For a reality check, Kevin and I once had about 20 140hp Corvair engines between us. These are Chevys high rpm/ high output engine. Inspecting many of these cases coming from 6,500 rpm engines which had 100,000 miles of beating on them, revealed that the main bores were often .0035, or seven times Roys tolerance. Yet none of these engines spun a main bearing. Thus I don’t agree that a Corvair between .001 and .0015 is in any danger of spinning a bearing or wearing out. You can ask any builder who has attended a number of colleges and seen 100 different engines that were torn down if he has ever seen one with a spun bearing, he hasn’t. In 20 years of working with Corvairs, I have seen two or three spun bearings, but they were all in engines that were literally run without oil.

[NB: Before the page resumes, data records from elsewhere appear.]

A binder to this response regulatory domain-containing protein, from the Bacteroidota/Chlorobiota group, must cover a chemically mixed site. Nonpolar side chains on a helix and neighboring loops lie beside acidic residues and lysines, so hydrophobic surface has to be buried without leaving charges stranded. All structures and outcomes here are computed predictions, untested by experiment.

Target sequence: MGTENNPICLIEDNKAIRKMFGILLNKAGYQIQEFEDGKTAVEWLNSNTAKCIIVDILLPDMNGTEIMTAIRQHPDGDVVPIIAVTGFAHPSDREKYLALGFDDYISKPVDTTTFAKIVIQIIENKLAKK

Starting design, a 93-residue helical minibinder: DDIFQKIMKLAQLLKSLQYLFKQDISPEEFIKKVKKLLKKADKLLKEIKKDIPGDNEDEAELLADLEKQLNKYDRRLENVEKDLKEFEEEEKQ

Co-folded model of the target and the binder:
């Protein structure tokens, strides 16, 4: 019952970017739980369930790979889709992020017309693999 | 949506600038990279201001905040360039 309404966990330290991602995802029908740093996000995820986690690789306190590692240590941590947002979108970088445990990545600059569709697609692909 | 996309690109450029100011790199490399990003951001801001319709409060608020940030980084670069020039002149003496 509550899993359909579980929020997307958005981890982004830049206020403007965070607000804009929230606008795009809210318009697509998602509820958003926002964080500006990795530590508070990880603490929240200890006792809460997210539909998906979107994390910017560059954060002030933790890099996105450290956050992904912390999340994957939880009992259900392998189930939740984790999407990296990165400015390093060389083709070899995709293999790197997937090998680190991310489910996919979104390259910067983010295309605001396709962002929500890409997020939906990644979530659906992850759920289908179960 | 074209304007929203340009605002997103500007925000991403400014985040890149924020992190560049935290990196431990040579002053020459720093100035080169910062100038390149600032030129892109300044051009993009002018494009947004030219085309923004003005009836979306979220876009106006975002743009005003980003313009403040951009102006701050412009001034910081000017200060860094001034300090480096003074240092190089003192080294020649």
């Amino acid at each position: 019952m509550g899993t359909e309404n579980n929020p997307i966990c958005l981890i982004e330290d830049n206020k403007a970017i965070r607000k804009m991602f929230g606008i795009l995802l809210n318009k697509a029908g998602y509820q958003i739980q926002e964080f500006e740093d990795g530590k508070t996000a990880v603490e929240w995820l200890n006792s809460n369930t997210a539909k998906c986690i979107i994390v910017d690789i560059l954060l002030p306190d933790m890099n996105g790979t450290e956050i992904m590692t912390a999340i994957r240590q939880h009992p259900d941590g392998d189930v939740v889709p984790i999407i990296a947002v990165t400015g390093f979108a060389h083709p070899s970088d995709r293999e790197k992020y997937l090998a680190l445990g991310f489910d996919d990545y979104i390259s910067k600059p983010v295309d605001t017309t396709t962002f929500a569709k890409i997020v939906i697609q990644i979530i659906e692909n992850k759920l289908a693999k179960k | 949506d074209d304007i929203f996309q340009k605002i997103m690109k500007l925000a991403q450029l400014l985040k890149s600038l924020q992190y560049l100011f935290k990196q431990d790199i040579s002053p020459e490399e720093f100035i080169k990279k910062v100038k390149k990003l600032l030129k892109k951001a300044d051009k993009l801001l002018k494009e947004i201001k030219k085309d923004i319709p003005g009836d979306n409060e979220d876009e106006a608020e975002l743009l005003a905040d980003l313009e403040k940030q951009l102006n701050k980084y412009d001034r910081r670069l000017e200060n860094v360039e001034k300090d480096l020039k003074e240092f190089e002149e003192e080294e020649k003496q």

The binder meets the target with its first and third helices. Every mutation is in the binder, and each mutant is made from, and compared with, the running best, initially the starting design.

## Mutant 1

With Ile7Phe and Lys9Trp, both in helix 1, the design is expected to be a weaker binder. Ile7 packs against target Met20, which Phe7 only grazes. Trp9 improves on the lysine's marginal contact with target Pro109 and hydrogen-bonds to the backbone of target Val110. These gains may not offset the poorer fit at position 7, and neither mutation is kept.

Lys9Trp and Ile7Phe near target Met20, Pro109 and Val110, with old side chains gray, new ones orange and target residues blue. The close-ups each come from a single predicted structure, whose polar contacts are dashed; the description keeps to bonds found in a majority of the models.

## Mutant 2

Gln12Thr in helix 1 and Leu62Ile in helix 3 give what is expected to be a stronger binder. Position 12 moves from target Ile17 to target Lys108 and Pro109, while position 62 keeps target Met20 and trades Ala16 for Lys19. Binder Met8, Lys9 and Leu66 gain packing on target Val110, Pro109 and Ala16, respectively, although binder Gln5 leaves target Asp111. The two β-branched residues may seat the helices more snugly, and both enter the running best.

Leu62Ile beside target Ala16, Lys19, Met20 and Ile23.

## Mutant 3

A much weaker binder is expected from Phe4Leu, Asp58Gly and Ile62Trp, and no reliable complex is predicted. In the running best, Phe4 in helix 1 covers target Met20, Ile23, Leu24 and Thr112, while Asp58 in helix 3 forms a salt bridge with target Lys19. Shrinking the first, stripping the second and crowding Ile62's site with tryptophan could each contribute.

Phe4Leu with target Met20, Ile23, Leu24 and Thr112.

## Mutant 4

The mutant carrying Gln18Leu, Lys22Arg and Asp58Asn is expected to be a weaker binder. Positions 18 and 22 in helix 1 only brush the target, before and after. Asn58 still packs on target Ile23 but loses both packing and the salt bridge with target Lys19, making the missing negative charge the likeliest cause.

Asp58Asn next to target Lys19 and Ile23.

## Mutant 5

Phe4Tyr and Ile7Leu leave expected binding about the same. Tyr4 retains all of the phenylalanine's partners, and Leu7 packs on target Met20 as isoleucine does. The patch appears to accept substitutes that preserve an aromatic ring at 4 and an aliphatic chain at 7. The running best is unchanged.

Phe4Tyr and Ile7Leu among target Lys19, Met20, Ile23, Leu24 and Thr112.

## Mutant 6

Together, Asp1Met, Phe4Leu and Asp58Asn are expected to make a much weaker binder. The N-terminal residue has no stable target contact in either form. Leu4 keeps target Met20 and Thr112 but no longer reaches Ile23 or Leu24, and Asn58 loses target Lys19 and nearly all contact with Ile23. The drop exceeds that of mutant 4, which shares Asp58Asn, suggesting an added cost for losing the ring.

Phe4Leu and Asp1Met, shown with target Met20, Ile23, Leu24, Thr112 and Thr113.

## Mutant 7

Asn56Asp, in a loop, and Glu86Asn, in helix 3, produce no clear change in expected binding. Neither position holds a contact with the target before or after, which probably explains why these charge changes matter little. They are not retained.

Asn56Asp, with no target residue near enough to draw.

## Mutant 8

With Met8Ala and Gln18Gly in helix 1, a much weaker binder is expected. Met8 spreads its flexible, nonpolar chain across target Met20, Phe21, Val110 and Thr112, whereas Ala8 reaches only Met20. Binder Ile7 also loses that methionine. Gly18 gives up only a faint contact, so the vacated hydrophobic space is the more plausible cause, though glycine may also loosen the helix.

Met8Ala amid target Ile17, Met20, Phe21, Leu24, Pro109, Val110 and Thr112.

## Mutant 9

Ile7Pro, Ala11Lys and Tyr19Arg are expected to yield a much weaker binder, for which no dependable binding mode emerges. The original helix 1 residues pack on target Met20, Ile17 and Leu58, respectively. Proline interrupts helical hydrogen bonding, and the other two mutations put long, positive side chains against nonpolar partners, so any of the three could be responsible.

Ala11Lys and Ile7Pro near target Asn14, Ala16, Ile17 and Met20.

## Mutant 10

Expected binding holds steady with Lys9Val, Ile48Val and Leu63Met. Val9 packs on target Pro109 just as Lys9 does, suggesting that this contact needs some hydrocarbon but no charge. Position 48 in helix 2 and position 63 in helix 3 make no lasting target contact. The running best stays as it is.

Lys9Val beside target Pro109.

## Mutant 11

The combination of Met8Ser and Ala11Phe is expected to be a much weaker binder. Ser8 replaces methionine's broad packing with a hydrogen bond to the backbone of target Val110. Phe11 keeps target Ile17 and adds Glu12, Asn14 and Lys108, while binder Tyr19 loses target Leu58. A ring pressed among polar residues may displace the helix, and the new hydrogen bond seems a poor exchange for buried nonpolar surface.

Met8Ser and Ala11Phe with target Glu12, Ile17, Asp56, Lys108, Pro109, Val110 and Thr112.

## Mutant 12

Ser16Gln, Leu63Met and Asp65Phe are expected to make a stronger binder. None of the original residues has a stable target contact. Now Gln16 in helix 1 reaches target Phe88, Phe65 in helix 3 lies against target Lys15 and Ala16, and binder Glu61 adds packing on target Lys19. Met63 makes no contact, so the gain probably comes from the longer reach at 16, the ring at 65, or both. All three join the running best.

At Embry-Riddle it was drilled into our heads that if the book said the allowable torque range determined by engineering was from 50 ft/lbs to 75 ft/lbs, then putting the item anywhere in that range made it air worthy. Mechanics that spent a lot of time trying to hit 62.5 ft/lbs were wasting effort and trying to prove something about their ego. If they would only be happy if it was between 55 and 70 because they were not sure about the torque wrench, then they were to get a new wrench. Guys who though they were making something ‘better’ by torquing it to 75 every time, were living under some illusion. In short, any mental justification that the mechanic used to put his own ‘custom’ touch on tolerance was to be frowned upon, because it probably indicated that the mechanic thought of himself as smarter than the engineer, or he did not trust the book. arbitrarily applying standards from one machine to another was really frowned upon. Less clearance isn’t always better, Closer fit in aircraft engine components isn’t always better, and neither is any arbitrarily set standard. The real issue with that kind of thinking is that you end up believing that you have a system that is ‘better’, and you stop looking at the field data that might suggest otherwise. No one gets smarter that way.-ww.